* EXERCISE PROMPT
Retype all the entries word for word, but omit the pictures.

START PROVIDED DATA

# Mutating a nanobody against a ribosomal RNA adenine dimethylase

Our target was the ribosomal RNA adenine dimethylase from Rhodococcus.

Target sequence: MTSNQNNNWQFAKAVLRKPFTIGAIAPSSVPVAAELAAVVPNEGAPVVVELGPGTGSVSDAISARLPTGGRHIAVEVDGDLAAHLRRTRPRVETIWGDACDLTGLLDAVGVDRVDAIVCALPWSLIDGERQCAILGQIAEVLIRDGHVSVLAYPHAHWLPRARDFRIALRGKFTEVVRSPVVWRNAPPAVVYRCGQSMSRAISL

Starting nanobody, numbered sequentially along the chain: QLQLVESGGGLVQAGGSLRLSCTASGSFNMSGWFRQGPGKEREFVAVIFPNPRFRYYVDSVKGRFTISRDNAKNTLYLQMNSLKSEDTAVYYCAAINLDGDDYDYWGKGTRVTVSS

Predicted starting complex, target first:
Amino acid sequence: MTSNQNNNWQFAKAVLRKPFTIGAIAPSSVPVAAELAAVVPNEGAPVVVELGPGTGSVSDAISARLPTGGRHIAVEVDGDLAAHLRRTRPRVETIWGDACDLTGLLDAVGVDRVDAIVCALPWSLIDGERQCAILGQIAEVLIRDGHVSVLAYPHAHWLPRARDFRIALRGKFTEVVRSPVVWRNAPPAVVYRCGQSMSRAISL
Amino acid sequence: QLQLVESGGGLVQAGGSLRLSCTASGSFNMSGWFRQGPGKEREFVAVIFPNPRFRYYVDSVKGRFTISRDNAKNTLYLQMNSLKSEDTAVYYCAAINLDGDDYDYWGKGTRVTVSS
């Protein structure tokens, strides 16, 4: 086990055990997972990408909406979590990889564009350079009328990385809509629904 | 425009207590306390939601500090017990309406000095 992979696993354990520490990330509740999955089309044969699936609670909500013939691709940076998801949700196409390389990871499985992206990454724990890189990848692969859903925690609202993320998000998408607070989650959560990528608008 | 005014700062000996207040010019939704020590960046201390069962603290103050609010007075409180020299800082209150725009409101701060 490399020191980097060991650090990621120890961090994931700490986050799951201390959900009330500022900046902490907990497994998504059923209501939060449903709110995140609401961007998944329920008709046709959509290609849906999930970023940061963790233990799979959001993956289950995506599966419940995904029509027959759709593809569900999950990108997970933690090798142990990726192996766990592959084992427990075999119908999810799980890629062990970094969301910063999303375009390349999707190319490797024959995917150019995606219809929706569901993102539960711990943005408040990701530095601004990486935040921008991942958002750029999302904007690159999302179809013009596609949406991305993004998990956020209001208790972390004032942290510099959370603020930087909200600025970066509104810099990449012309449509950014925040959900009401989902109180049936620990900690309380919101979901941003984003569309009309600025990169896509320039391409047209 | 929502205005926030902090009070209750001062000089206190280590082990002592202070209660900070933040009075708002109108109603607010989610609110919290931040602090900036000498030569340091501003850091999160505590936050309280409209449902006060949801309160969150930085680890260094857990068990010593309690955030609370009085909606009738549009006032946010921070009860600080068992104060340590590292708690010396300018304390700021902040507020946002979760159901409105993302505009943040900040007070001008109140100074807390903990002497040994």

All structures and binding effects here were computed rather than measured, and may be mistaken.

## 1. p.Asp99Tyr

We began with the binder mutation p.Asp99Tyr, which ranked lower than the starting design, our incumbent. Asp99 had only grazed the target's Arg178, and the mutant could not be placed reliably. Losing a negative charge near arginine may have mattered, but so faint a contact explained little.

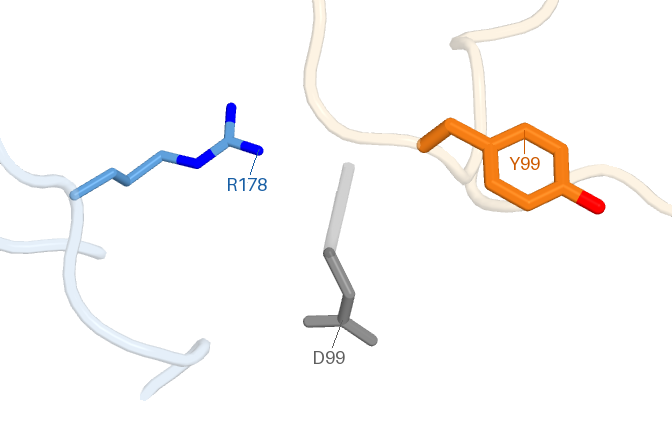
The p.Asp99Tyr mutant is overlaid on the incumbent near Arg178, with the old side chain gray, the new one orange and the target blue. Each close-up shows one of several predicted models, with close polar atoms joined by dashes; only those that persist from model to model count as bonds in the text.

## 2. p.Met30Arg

END PROVIDED DATA

* RESULT OF THE EXERCISE
# Mutating a nanobody against a ribosomal RNA adenine dimethylase

Our target was the ribosomal RNA adenine dimethylase from Rhodococcus.

Target sequence: MTSNQNNNWQFAKAVLRKPFTIGAIAPSSVPVAAELAAVVPNEGAPVVVELGPGTGSVSDAISARLPTGGRHIAVEVDGDLAAHLRRTRPRVETIWGDACDLTGLLDAVGVDRVDAIVCALPWSLIDGERQCAILGQIAEVLIRDGHVSVLAYPHAHWLPRARDFRIALRGKFTEVVRSPVVWRNAPPAVVYRCGQSMSRAISL

Starting nanobody, numbered sequentially along the chain: QLQLVESGGGLVQAGGSLRLSCTASGSFNMSGWFRQGPGKEREFVAVIFPNPRFRYYVDSVKGRFTISRDNAKNTLYLQMNSLKSEDTAVYYCAAINLDGDDYDYWGKGTRVTVSS

Predicted starting complex, target first:
Amino acid sequence: MTSNQNNNWQFAKAVLRKPFTIGAIAPSSVPVAAELAAVVPNEGAPVVVELGPGTGSVSDAISARLPTGGRHIAVEVDGDLAAHLRRTRPRVETIWGDACDLTGLLDAVGVDRVDAIVCALPWSLIDGERQCAILGQIAEVLIRDGHVSVLAYPHAHWLPRARDFRIALRGKFTEVVRSPVVWRNAPPAVVYRCGQSMSRAISL
Amino acid sequence: QLQLVESGGGLVQAGGSLRLSCTASGSFNMSGWFRQGPGKEREFVAVIFPNPRFRYYVDSVKGRFTISRDNAKNTLYLQMNSLKSEDTAVYYCAAINLDGDDYDYWGKGTRVTVSS
């Protein structure tokens, strides 16, 4: 086990055990997972990408909406979590990889564009350079009328990385809509629904 | 425009207590306390939601500090017990309406000095 992979696993354990520490990330509740999955089309044969699936609670909500013939691709940076998801949700196409390389990871499985992206990454724990890189990848692969859903925690609202993320998000998408607070989650959560990528608008 | 005014700062000996207040010019939704020590960046201390069962603290103050609010007075409180020299800082209150725009409101701060 490399020191980097060991650090990621120890961090994931700490986050799951201390959900009330500022900046902490907990497994998504059923209501939060449903709110995140609401961007998944329920008709046709959509290609849906999930970023940061963790233990799979959001993956289950995506599966419940995904029509027959759709593809569900999950990108997970933690090798142990990726192996766990592959084992427990075999119908999810799980890629062990970094969301910063999303375009390349999707190319490797024959995917150019995606219809929706569901993102539960711990943005408040990701530095601004990486935040921008991942958002750029999302904007690159999302179809013009596609949406991305993004998990956020209001208790972390004032942290510099959370603020930087909200600025970066509104810099990449012309449509950014925040959900009401989902109180049936620990900690309380919101979901941003984003569309009309600025990169896509320039391409047209 | 929502205005926030902090009070209750001062000089206190280590082990002592202070209660900070933040009075708002109108109603607010989610609110919290931040602090900036000498030569340091501003850091999160505590936050309280409209449902006060949801309160969150930085680890260094857990068990010593309690955030609370009085909606009738549009006032946010921070009860600080068992104060340590590292708690010396300018304390700021902040507020946002979760159901409105993302505009943040900040007070001008109140100074807390903990002497040994």

All structures and binding effects here were computed rather than measured, and may be mistaken.

## 1. p.Asp99Tyr

We began with the binder mutation p.Asp99Tyr, which ranked lower than the starting design, our incumbent. Asp99 had only grazed the target's Arg178, and the mutant could not be placed reliably. Losing a negative charge near arginine may have mattered, but so faint a contact explained little.

The p.Asp99Tyr mutant is overlaid on the incumbent near Arg178, with the old side chain gray, the new one orange and the target blue. Each close-up shows one of several predicted models, with close polar atoms joined by dashes; only those that persist from model to model count as bonds in the text.

## 2. p.Met30Arg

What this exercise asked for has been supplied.